话音刚落,他翻身一压,不过一瞬的功夫,两人的位置一下就对调了过来。
钟鱼傻眼了,意识到自己这是在什么危急处境的时候,顿时吓傻了,惊忙把他推开,“不不不,我困了我困,困死了。一点都不精神,什么都做不了。”
她把衣领揪得死死的,僵硬地笑着,比鬼还难看。
蔺无阙面无表情看她,清俊的眉间似乎笼罩着一层淡淡的阴影。
钟鱼本能地感觉到危险,求生欲觉醒,道:“蔺师兄你睡你睡。我一点都不吵的。”
魔鬼。别看了,我不过就是块无趣又沉默的木头抱枕罢了,什么都做不了。
蔺无阙看她表情僵硬,动也不动了,大概也是没有了兴致,他便重新躺下了,在她身侧。
不过他还是把钟鱼给搂住了,动作很顺手,感觉跟随手抱过来的枕头差不多。
钟.抱枕.鱼是没有感情的。
良久,她撇了撇嘴,就窝在他怀里安静不动了。不过她没忍住,似怨似哀,小声嘀咕:“蔺师兄,你有点冷。”
太冷了。她是真的要很努力忍住,才不至于哆嗦。
蔺无阙双眼阖着,没睁开。
他听后,扯了扯唇角,那语气似有凉薄的嘲弄,又像并不在乎的漫不经心,“你觉得这是为什么?”

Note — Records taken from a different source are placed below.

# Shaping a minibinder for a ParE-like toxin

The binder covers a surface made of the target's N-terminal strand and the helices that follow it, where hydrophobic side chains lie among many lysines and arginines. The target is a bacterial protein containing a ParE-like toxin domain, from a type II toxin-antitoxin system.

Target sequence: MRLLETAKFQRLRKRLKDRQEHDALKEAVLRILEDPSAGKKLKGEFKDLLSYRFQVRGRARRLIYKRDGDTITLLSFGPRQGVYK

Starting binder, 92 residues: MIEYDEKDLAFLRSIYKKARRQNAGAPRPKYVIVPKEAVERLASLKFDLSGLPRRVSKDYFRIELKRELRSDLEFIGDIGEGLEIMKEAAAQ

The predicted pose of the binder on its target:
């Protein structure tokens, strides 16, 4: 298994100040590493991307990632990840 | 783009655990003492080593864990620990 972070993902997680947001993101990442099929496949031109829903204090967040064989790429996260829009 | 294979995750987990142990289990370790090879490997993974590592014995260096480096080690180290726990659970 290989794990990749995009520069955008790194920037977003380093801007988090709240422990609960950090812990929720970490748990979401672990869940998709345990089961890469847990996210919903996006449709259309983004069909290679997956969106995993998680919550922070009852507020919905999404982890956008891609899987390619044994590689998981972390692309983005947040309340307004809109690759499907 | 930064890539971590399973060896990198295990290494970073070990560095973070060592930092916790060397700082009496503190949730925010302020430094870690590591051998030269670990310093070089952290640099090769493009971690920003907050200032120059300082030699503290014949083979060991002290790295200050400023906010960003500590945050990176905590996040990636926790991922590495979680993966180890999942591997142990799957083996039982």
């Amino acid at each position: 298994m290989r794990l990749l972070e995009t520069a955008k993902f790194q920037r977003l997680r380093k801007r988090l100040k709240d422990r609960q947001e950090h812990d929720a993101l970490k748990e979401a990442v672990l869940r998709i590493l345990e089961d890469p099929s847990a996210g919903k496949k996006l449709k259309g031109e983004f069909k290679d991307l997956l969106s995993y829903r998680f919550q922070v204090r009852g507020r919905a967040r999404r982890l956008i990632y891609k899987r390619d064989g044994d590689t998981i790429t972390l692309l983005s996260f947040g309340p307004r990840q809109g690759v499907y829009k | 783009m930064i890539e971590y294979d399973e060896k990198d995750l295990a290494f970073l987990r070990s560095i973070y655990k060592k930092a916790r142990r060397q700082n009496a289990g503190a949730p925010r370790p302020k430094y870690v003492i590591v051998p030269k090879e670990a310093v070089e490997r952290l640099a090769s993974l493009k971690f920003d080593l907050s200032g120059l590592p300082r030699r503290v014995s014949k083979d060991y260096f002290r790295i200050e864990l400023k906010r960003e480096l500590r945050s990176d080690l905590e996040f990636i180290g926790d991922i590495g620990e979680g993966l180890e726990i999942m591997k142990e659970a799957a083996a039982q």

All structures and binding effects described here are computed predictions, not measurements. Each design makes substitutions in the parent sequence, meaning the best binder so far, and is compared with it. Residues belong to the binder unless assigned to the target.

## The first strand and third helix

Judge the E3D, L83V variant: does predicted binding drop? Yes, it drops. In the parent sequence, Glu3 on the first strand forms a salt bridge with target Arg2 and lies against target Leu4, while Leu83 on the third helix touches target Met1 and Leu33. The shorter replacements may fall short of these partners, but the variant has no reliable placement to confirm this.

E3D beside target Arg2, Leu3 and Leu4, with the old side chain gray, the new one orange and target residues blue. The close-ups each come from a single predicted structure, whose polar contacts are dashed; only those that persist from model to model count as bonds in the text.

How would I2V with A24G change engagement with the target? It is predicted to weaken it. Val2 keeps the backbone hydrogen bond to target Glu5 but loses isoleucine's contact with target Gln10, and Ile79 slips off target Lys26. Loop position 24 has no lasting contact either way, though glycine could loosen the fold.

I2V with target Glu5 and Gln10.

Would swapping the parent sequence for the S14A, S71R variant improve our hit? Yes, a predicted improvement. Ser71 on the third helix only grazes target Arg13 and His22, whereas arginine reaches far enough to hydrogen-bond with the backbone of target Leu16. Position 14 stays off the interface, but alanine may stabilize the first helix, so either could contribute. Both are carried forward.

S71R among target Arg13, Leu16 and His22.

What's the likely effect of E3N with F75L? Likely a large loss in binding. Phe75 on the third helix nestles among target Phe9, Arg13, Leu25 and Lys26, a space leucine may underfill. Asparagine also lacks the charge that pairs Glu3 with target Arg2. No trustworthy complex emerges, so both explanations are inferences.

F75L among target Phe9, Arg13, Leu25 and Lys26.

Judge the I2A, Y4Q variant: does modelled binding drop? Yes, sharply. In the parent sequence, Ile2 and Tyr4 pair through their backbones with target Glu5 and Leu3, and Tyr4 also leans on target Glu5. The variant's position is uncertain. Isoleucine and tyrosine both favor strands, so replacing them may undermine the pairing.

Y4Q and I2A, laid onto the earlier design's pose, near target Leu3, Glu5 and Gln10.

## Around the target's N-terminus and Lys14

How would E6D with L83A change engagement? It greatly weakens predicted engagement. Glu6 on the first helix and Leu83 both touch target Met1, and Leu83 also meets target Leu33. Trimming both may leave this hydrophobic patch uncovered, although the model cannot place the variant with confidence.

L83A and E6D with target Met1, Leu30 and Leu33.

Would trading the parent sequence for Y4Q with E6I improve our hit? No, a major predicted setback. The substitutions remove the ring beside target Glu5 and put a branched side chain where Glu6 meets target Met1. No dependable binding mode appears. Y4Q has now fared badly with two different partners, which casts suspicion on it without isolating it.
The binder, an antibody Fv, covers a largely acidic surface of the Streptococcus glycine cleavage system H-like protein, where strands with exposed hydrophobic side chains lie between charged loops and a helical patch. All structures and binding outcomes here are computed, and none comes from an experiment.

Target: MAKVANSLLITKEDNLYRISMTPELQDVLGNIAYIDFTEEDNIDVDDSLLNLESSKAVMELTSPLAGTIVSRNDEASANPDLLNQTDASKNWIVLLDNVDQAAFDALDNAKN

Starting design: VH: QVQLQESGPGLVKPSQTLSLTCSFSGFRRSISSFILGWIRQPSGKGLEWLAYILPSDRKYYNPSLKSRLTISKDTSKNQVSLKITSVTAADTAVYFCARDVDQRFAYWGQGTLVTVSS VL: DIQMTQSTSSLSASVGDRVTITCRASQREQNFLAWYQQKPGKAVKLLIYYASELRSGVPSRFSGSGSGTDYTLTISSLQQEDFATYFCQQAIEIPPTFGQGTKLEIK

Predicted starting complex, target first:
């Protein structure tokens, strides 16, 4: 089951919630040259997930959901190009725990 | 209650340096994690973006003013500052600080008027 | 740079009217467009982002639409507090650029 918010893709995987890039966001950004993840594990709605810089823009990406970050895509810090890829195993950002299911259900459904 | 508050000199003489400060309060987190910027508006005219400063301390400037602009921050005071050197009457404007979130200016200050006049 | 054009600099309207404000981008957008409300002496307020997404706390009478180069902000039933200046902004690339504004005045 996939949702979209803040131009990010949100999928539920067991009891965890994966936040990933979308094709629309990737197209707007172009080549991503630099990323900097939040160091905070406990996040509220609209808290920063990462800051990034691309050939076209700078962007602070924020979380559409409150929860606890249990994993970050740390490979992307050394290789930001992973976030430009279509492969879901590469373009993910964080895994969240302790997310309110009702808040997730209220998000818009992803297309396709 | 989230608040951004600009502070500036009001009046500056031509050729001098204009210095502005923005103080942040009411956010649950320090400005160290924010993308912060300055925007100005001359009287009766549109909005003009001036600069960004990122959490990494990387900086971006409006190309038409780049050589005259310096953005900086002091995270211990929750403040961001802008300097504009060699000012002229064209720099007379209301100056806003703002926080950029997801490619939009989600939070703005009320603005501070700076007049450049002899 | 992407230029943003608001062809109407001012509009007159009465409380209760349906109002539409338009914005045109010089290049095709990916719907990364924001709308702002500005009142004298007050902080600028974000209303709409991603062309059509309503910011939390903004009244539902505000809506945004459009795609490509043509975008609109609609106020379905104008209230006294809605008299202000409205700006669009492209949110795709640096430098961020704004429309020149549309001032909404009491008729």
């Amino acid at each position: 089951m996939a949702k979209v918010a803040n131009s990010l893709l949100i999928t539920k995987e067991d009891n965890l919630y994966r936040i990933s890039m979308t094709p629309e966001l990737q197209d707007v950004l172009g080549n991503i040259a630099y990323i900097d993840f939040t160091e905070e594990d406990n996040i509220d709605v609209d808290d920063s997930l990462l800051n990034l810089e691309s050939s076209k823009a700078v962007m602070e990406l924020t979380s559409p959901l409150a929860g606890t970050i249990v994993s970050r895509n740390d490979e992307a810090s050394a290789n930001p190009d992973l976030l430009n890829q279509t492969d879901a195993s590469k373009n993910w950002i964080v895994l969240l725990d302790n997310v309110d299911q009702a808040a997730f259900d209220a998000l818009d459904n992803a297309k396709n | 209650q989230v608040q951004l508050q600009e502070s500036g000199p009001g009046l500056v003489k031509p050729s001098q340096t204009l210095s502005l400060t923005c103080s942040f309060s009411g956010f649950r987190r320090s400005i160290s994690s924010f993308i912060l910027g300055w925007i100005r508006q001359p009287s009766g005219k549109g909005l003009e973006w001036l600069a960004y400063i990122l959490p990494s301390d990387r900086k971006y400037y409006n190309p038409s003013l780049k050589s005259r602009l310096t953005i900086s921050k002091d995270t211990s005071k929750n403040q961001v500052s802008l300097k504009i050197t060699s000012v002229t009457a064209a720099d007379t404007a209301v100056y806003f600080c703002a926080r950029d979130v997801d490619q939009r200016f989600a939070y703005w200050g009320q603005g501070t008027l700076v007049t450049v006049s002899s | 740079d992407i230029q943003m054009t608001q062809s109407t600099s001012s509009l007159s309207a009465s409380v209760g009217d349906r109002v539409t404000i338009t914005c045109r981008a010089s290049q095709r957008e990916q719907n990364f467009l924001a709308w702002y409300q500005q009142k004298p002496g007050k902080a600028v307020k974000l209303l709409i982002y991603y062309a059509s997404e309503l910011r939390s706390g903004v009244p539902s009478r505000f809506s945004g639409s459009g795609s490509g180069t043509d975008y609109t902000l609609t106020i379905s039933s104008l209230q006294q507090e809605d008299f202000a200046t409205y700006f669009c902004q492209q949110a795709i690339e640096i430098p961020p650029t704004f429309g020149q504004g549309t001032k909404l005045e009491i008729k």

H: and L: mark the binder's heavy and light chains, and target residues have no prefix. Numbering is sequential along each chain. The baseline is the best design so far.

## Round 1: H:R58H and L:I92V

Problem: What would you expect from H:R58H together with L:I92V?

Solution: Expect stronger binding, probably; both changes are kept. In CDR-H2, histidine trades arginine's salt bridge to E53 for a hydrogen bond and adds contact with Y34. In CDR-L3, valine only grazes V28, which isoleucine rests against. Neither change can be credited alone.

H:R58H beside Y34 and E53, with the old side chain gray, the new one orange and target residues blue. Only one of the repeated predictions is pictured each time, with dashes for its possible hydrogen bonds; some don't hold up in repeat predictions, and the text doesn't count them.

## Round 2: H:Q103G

为什么?瞧你这话说的,你发冷总不能是因为我吧。钟鱼把嘴闭严实,就忍不住又翻了个白眼。
不过蔺无阙他好像是真的打算睡觉的。
她靠得近,稍稍抬头,只见他冷漠俊美的脸上有些苍白,眼底有一抹淡淡的乌青。
他的状态也并不好。
至少没有表面看上去那么好。
钟鱼看着看着,在心里轻轻叹了一口气,现在的蔺无阙行事作风歪得厉害,可他再诡异也是个人啊。
她悠悠地想着,可能他最近是真的干什么大事去了吧。唉,九重宗的掌门也不是那么好当的,这艰难的境况下,第一仙门的威名要保住本来就难,外面虎视眈眈的竞争对手屁事还多……
主角的人生也不容易呢。
钟鱼找到了心理平衡点,心情诡异地轻松了。
外面下着雨,窗外飘进来的雨声淅淅沥沥,莫名的闲适,清静。
钟鱼开始很清醒,后来脑子就变得昏昏沉沉的,不知怎么的,稀里糊涂就睡了过去。
蔺无阙睁开眼醒来的时候,钟鱼已经趴在他身上睡死过去了,开始满脸的抗拒不情愿,现在跟头猪一样,倒是浑然忘我了。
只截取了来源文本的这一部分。